▶ [WHAT YOU ARE ASKED TO DO]: When the line with "Structure prediction before" is reached, include it and stop; before that, copy each line of the listing exactly from the first.
*** Block opens ***
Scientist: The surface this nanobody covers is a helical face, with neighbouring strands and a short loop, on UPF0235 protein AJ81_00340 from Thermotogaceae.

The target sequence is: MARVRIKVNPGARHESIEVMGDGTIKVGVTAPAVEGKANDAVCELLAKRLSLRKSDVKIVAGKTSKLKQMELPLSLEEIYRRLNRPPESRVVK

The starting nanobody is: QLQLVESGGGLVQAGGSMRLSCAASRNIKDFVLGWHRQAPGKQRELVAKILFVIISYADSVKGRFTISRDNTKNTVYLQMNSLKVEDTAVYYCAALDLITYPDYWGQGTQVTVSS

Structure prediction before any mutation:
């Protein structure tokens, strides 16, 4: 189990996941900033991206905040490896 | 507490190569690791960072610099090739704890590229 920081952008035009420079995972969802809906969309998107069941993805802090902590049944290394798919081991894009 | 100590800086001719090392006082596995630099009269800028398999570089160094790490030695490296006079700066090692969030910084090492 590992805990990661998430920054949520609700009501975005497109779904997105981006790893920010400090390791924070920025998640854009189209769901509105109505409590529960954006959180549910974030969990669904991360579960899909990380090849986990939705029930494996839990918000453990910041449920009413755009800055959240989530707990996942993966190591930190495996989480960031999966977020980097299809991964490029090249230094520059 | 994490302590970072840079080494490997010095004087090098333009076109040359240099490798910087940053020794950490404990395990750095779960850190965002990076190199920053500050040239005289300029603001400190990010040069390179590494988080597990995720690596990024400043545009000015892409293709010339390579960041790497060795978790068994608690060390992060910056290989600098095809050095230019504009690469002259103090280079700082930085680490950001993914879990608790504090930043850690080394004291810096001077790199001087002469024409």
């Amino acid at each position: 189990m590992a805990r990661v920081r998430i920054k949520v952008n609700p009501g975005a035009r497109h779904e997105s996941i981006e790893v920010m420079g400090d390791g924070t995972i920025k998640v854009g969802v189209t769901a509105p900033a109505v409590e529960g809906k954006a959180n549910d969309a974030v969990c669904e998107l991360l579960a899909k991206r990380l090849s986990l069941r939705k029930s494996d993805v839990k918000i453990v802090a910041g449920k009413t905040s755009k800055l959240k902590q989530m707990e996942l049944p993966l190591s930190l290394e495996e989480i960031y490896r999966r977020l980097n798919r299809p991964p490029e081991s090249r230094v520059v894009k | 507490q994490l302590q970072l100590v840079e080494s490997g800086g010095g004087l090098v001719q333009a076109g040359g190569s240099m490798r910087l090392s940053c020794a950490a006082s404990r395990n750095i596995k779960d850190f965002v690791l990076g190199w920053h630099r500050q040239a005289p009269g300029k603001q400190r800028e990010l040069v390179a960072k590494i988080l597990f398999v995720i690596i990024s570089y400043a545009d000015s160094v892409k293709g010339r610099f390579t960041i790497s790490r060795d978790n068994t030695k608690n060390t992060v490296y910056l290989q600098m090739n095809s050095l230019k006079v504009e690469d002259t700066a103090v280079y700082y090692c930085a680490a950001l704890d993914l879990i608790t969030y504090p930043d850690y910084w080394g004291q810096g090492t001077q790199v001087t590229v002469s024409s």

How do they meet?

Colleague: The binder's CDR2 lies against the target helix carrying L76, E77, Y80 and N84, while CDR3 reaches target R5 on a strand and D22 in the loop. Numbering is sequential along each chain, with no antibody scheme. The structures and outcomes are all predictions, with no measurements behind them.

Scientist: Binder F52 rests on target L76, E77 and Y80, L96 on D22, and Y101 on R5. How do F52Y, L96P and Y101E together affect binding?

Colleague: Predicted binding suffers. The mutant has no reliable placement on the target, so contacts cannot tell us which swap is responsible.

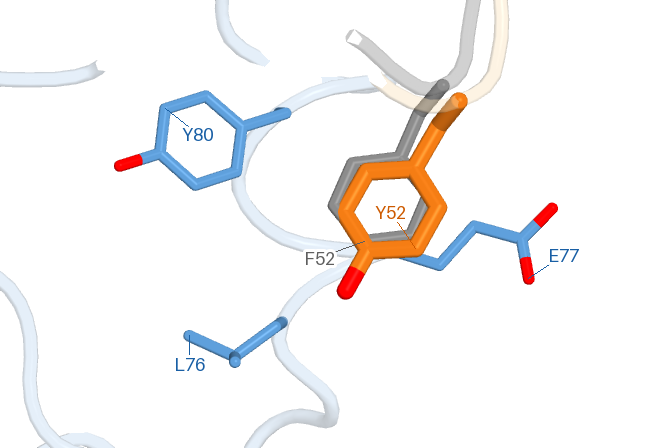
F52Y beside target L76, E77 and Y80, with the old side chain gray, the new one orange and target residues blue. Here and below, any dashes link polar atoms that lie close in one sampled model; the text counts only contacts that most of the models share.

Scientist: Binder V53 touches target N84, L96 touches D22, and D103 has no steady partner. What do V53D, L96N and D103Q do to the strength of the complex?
*** Block closes ***
▶ [ANSWER AREA]:
Scientist: The surface this nanobody covers is a helical face, with neighbouring strands and a short loop, on UPF0235 protein AJ81_00340 from Thermotogaceae.

The target sequence is: MARVRIKVNPGARHESIEVMGDGTIKVGVTAPAVEGKANDAVCELLAKRLSLRKSDVKIVAGKTSKLKQMELPLSLEEIYRRLNRPPESRVVK

The starting nanobody is: QLQLVESGGGLVQAGGSMRLSCAASRNIKDFVLGWHRQAPGKQRELVAKILFVIISYADSVKGRFTISRDNTKNTVYLQMNSLKVEDTAVYYCAALDLITYPDYWGQGTQVTVSS

Structure prediction before any mutation:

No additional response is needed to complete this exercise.